The joy is inspired by high expectations by thousands of Erie anglers every year. They know what’s out there — the world’s greatest walleye reefs and flats, the fabled perch schools, the smallmouth bass bonanza out on the rock ledges and the migration of steelhead trout to Erie’s tributaries every autumn.
Lake Erie and the other Great Lakes are truly valuable resources, not just to anglers, but to all of the citizens of our nation. As awesome and powerful as they appear to be, however, the Great Lakes’ environmental health teeters on a delicate balance between vigorous and vital and fouled and dying.
We must not let the Great Lakes’ health deteriorate. We’ve come too far since the days when the Cuyahoga River burned and lakeshore residents considered it folly to go fishing on the stinky, polluted water.
Clean water initiatives by the federal government, the states with Great Lakes coastlines and Canadian province of Ontario have made Erie and its sisters clean, productive and extremely fishable. It has taken a lot of work. Today, that effort is bolstered by the Great Lakes Restoration Initiative and the $300 million it provides.
Nobody wants to visit the lake only to discover pea-soup green water that smells like a sewer. None of us are keen on fishing waters where polluted dredgings are dumped. All of us have benefited from the investment in cleaning up the Great Lakes.
But a future where algae blooms go unchecked and where Cuyahoga River sediment is dumped off the coast of Cleveland awaits us if certain measures proposed by President Trump are allowed to become policy.
The White House last week proposed a budget that would end the ban on dumping out in Lake Erie sediment dredged from the shipping channel of Cleveland harbor and the Cuyahoga River.

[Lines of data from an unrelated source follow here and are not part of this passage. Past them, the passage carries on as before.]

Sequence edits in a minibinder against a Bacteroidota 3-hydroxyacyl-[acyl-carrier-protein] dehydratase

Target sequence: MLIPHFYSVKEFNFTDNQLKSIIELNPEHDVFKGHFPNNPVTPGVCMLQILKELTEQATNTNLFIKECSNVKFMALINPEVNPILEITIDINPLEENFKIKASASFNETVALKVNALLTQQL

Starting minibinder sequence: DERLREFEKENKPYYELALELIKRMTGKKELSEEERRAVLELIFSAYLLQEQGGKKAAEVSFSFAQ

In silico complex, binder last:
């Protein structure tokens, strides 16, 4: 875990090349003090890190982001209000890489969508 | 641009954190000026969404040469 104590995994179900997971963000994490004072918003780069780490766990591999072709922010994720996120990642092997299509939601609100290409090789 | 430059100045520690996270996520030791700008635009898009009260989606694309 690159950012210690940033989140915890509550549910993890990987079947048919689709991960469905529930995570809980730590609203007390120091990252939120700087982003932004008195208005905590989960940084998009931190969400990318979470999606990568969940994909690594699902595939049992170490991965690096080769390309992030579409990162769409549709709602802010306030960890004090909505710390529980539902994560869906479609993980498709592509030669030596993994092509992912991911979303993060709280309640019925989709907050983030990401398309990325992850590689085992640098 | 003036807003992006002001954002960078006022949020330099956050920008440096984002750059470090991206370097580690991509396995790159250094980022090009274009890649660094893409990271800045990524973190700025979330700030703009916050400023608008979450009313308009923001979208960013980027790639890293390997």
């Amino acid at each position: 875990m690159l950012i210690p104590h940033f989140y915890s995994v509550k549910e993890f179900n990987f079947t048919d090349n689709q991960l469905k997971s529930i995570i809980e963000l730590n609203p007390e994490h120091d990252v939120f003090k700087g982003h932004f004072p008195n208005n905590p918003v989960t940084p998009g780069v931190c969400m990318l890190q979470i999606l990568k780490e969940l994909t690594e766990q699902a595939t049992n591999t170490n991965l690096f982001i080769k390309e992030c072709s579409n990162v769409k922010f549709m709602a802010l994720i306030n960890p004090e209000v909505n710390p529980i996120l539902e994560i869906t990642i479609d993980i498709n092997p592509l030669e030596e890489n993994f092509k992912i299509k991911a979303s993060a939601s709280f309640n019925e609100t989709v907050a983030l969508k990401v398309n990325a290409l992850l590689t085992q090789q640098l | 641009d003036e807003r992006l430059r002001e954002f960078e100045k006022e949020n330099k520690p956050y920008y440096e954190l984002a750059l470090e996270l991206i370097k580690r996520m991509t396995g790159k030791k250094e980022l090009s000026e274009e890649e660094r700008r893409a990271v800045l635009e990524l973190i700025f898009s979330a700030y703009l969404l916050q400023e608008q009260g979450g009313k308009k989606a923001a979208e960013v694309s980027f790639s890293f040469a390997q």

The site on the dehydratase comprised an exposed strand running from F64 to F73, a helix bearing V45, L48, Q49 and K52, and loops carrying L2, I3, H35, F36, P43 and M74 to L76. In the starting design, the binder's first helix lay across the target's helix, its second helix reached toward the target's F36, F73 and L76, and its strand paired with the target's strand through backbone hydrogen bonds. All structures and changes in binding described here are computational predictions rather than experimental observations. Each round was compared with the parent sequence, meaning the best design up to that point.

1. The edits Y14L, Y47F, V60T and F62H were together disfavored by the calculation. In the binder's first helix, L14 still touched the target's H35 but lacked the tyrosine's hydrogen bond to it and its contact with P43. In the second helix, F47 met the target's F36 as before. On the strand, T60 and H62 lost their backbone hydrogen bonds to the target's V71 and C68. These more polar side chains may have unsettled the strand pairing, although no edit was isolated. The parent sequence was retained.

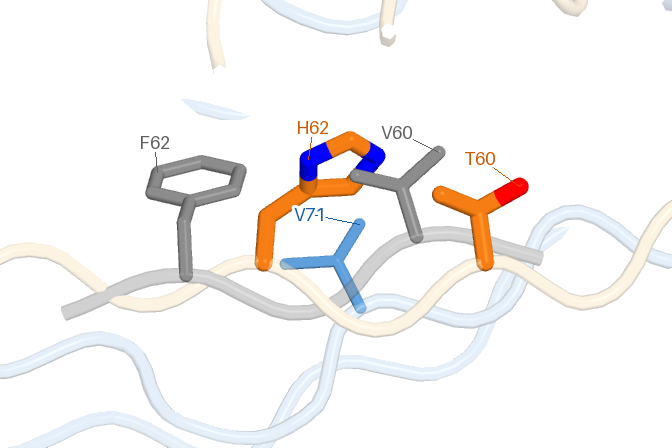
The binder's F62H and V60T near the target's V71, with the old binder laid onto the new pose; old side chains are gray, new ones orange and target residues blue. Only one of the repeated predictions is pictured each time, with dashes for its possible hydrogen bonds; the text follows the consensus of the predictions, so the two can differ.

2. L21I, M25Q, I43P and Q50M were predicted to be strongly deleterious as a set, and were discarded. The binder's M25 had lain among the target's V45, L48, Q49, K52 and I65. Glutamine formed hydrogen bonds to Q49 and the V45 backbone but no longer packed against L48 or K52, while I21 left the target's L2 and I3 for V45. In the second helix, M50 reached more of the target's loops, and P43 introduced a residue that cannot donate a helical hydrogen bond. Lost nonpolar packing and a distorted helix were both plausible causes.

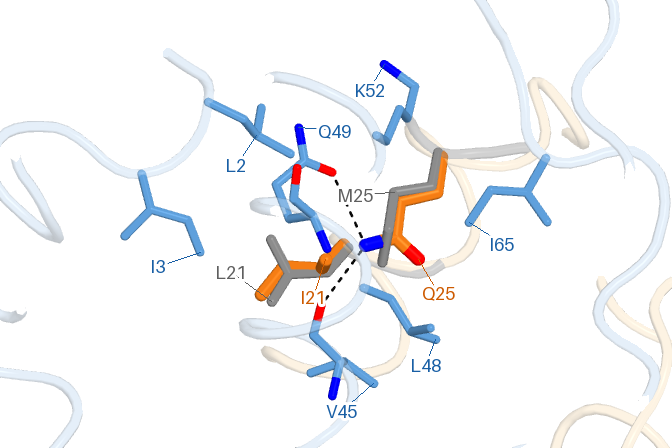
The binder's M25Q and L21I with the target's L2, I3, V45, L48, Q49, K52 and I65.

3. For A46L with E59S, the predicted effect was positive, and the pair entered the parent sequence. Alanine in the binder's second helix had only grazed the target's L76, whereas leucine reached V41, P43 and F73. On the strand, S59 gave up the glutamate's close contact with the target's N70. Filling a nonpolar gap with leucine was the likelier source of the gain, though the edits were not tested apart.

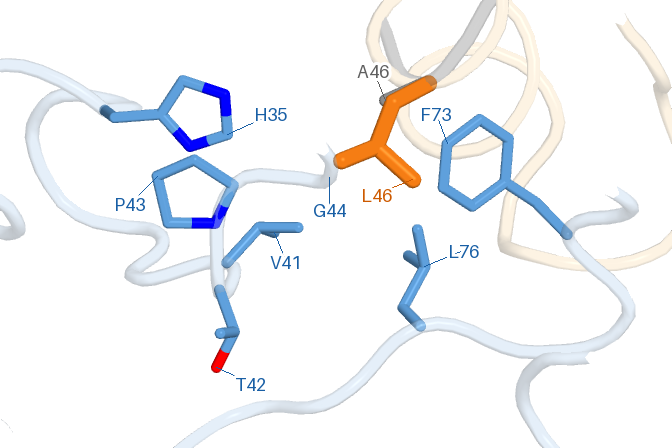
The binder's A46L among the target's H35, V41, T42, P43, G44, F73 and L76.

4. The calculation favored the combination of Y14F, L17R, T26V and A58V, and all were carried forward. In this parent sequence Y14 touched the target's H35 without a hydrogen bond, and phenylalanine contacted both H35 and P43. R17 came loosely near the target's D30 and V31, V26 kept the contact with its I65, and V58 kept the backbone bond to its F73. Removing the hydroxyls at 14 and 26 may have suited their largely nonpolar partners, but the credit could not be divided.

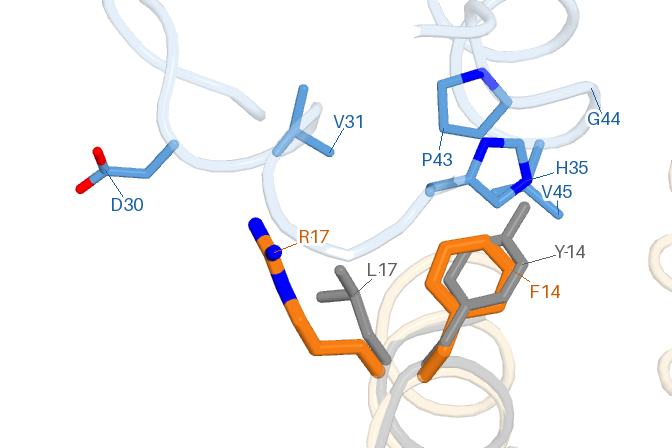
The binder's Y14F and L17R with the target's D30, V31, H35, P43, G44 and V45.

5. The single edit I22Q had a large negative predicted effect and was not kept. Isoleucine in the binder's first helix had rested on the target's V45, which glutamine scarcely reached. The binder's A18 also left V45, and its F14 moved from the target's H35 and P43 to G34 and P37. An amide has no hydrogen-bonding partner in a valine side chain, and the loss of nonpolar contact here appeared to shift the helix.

The president’s budget also would slash the Great Lakes Restoration Initiative funding by 90 percent.
The proposal comes during the 50th anniversary year of the last time the Cuyahoga caught fire. A half-century of progress is put to risk by a political play.

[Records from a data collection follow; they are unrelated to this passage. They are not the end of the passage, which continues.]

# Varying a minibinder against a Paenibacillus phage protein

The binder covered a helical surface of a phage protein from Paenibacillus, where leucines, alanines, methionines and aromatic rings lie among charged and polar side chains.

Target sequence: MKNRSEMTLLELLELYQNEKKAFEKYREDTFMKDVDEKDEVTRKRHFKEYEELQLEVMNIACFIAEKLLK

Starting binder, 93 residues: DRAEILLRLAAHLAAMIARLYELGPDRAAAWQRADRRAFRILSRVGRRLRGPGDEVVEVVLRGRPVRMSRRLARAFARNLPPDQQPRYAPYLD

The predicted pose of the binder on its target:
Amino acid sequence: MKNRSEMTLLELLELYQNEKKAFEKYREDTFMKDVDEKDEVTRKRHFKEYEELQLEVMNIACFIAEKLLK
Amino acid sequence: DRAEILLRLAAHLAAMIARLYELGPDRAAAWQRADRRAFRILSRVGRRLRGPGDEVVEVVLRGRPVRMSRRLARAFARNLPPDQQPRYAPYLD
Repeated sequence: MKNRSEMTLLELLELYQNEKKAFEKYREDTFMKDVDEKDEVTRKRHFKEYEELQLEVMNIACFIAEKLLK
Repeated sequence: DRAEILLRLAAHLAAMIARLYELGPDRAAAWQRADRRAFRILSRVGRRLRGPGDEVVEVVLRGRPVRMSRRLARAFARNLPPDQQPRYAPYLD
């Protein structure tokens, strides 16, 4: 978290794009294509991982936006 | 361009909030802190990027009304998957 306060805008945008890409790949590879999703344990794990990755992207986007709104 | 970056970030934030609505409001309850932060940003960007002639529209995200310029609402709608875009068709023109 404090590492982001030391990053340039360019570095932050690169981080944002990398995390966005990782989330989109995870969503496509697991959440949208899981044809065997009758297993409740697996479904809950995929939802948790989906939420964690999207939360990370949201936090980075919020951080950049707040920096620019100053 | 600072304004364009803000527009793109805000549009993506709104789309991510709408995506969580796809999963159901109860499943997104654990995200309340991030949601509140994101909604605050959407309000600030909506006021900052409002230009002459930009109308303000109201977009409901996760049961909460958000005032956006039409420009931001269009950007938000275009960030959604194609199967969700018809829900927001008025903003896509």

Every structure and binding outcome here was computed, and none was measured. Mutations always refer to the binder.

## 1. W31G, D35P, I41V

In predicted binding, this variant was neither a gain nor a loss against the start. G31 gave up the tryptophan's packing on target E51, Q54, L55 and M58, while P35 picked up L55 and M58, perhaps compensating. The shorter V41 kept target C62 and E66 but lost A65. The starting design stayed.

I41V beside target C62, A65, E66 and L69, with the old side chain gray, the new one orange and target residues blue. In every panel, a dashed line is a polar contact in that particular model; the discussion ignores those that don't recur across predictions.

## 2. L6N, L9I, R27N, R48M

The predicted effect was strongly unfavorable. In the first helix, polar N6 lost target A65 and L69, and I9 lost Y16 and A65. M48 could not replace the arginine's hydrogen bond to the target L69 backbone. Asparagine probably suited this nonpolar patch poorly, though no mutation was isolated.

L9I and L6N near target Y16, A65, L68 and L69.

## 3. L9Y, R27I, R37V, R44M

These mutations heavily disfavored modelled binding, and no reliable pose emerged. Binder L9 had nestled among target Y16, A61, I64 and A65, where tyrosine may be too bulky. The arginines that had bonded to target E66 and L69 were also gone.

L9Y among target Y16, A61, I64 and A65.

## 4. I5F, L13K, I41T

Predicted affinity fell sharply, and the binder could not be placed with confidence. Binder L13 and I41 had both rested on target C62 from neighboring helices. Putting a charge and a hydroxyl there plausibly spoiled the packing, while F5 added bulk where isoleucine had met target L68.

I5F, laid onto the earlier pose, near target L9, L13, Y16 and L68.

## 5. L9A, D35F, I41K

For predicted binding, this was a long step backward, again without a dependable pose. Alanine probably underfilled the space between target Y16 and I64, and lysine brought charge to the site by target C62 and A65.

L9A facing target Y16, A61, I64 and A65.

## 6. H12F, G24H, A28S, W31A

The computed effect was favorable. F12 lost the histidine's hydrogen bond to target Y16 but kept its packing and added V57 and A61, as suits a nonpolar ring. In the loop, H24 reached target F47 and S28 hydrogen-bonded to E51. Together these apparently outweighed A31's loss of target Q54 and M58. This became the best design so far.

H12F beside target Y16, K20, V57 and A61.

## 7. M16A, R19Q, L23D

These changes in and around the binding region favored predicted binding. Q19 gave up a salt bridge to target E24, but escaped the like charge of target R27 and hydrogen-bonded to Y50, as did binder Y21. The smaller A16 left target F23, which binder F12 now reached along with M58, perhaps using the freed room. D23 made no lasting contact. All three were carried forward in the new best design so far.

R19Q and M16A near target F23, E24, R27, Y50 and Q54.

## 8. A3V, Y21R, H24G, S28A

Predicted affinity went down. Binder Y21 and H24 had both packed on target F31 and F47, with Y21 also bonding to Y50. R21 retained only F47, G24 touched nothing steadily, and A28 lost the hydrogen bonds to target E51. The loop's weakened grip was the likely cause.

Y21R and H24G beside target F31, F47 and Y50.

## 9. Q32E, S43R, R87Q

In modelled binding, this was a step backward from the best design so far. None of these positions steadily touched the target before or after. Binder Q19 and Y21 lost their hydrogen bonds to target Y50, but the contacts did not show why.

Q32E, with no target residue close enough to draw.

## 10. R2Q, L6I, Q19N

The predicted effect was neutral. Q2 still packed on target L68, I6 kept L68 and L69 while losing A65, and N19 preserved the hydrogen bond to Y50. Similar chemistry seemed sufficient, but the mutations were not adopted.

We deserve better, and it appears that Ohio’s Congressional delegation agrees as most of our representatives in D.C. have pledged to continue fighting for Erie and the other lakes. Senators Sherrod Brown and Rob Portman work on opposite sides of the aisle, but they recently issued a joint statement that they want to keep Lake Erie clean “and ensure the lake remains a viable resource for generations to come.”
Gov. Mike DeWine also has stepped up for Lake Erie, as he recently asked the state legislature to reserve $900 million for the battle against toxic algae blooms. They have plagued Erie in recent summers and threaten to ruin the world class fishing that we Ohioans have come to appreciate and that helps elevate the reputation of our region.

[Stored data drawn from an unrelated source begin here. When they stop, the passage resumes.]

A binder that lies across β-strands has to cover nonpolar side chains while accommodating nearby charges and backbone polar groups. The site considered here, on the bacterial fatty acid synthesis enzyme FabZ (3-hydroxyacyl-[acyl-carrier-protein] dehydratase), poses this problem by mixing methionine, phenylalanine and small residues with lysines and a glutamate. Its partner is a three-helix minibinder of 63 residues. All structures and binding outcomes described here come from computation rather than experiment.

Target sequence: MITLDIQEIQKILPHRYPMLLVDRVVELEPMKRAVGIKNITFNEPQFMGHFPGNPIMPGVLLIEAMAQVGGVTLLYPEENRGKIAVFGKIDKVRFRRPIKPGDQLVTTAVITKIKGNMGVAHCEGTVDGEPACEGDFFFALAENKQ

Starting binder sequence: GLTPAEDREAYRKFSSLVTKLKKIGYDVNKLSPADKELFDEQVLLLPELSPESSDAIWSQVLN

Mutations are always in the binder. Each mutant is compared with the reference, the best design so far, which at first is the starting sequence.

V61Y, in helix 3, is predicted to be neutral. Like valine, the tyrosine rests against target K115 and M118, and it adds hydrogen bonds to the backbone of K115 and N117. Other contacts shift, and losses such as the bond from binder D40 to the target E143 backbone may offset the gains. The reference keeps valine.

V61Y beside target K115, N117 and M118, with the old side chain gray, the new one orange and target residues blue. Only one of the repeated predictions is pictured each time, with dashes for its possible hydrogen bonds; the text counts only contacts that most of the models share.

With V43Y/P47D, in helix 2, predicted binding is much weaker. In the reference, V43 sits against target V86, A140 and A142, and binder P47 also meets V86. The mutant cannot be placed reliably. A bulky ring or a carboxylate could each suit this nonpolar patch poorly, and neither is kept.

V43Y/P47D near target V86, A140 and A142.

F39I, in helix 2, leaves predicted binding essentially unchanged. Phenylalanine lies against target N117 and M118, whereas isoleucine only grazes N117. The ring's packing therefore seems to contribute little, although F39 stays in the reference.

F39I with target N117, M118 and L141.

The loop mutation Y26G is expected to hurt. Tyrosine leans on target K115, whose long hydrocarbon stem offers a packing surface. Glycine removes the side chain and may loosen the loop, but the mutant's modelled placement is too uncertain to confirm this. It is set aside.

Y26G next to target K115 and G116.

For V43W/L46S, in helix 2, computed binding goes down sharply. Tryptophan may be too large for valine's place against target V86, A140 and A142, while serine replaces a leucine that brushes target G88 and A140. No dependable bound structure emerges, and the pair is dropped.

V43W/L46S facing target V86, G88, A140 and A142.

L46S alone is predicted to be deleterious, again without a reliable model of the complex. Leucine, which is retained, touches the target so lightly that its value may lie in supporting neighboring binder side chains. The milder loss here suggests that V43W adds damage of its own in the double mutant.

Also this week, the Ohio EPA declared Cuyahoga River fish safe to eat. That the Burning River now harbors fishable and eatable game and forage species is a remarkable testament to what can be accomplished.
We have come a long way since Lake Erie was judged to be a dead lake, but we cannot ever rest assured that the battle is over. We must remain dedicated to preserving our water quality and encourage our legislators to continue fighting with us for the future of Lake Erie.